Aldrich Ames spent nearly a decade selling classified information to the Soviet Union, compromising more than 100 covert operations and resulting in the deaths of at least 10 Western agents. On April 28, 1994, the double agent was sentenced to life in prison. In February of the same year, the BBC spoke to one of the spies who was betrayed by Ames but lived to tell the story.
In 1985, Soviet agents working for the CIA suddenly started disappearing. One by one, these Western sources were captured, interrogated, and, very often, executed by the Soviet intelligence agency, the KGB.

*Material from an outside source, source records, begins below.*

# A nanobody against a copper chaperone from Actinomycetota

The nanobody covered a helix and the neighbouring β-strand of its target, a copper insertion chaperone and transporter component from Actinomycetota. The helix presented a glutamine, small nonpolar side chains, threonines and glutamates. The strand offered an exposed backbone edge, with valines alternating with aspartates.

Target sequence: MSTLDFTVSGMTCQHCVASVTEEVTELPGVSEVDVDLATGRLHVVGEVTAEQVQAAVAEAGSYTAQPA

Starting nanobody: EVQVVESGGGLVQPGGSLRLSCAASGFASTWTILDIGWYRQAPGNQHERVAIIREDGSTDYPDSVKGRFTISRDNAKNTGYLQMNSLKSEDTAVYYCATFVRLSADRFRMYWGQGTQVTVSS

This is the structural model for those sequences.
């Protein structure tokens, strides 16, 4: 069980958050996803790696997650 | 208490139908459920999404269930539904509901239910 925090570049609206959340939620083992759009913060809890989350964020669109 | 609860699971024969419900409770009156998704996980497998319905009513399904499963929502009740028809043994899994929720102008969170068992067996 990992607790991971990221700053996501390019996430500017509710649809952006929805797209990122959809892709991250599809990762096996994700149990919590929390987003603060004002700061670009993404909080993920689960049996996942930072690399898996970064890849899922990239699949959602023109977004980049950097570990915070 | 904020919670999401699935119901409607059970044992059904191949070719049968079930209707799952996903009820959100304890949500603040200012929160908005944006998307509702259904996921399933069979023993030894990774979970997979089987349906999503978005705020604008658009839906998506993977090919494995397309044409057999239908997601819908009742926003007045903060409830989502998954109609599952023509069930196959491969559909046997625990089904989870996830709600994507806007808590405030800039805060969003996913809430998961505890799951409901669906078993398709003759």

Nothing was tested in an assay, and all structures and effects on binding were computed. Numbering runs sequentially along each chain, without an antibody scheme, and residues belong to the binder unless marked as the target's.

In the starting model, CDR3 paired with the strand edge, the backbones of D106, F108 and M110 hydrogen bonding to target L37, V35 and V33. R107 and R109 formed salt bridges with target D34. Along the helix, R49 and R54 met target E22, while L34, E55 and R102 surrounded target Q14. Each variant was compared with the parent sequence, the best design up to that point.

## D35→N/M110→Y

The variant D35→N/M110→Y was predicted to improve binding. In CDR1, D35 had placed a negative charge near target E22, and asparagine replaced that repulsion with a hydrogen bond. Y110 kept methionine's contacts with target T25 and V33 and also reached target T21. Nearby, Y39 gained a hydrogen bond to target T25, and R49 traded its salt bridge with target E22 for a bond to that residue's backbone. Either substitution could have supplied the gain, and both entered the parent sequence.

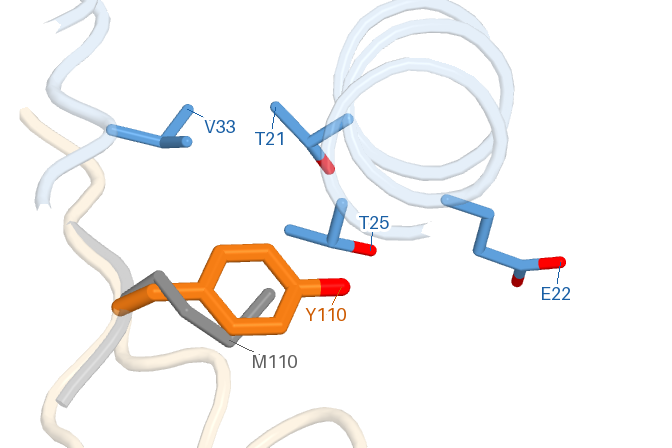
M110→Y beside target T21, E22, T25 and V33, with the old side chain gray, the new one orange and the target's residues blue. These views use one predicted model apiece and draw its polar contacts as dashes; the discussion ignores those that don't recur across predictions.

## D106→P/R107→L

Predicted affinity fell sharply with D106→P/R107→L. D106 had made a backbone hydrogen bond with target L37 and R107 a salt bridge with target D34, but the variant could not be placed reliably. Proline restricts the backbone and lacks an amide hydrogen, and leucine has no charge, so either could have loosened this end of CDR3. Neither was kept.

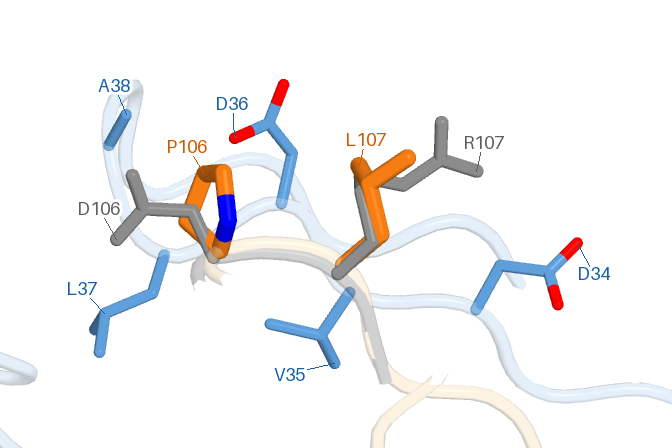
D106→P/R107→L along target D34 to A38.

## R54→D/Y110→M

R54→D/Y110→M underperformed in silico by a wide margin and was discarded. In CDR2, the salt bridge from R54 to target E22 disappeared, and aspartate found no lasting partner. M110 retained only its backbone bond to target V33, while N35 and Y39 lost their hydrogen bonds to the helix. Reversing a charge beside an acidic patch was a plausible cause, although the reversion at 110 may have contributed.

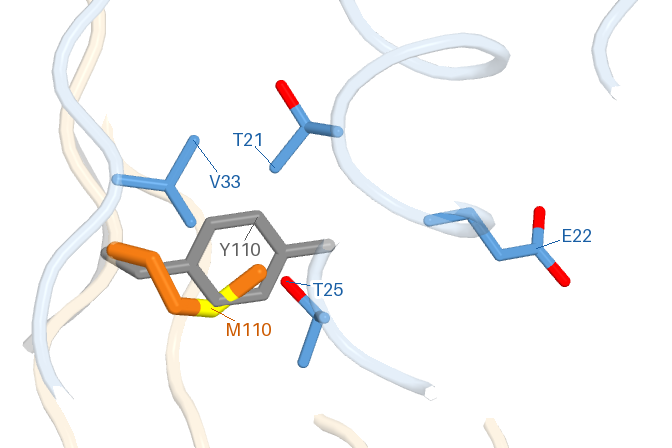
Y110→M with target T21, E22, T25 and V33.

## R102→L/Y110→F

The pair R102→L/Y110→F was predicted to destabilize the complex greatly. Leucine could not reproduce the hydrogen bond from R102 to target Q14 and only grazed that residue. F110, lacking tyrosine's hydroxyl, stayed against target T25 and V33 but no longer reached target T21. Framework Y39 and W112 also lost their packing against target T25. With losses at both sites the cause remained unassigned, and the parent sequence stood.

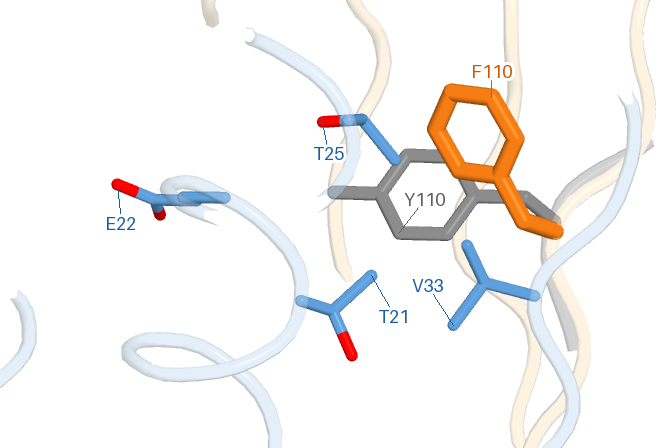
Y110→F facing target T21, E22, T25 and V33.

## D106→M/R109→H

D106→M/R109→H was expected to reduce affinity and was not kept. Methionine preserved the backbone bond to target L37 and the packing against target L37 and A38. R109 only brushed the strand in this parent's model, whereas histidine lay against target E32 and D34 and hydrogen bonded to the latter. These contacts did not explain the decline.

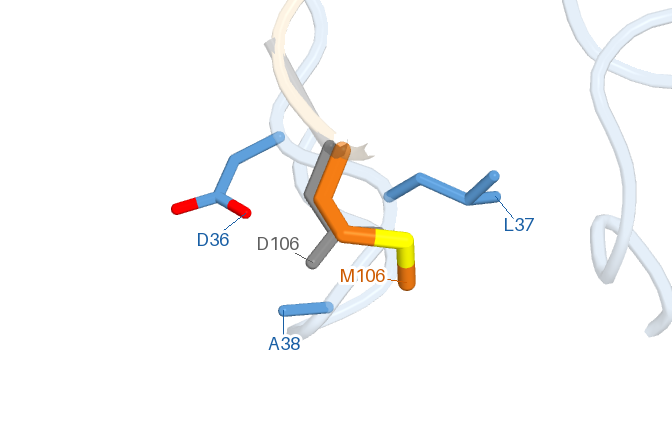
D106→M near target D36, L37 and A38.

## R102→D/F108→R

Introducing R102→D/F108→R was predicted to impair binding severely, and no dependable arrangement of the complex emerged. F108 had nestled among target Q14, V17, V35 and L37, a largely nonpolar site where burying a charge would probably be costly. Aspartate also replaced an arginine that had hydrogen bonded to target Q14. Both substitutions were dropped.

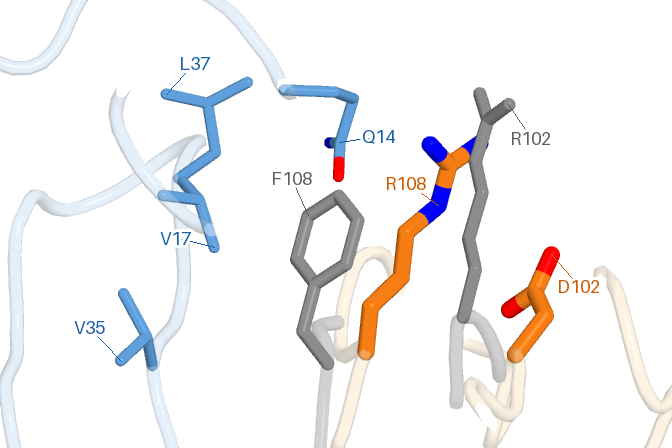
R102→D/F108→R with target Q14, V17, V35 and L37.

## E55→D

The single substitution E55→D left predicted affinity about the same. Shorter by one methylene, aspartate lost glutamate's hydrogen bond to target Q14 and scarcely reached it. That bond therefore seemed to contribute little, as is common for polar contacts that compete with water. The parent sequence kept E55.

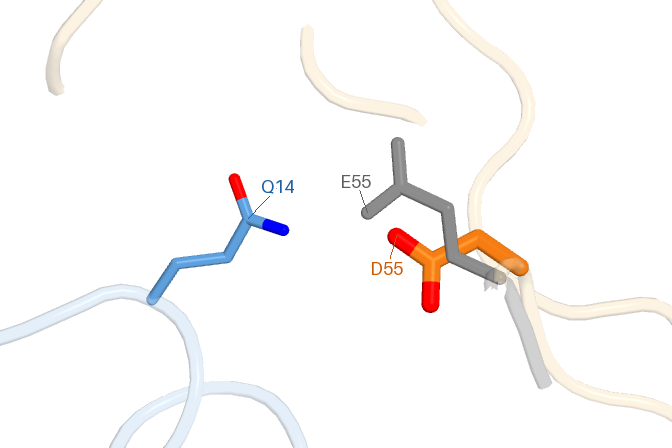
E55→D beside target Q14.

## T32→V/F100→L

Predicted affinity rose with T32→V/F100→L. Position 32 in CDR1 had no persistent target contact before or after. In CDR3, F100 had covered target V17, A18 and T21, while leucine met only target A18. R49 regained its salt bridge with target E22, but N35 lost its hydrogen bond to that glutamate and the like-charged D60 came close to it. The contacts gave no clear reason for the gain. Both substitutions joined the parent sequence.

Oleg Gordievsky was one of those double agents. He served as the KGB’s London bureau chief and worked secretly for Britain’s foreign intelligence agency, MI6, for many years. But one day he was in Moscow, drugged, exhausted after five hours of interrogation, and facing the very real possibility of death by firing squad. Gordievsky narrowly escaped death after being smuggled out of the Soviet Union in the boot of a car by MI6.
Gordievsky then tried to find out who had let him go. Gordievsky told the BBC’s Tom Mangold in an interview with Newsnight on February 28, 1994, “For nearly nine years I’ve been speculating about who betrayed me, who the sources were who betrayed me, and I never had any answers.” Two months later, Gordievsky would get his answer when veteran CIA officer Aldrich Ames stood in a U.S. courtroom and confessed to having “harmed virtually all Soviet personnel in the CIA and other known services in the United States and abroad.” To me.”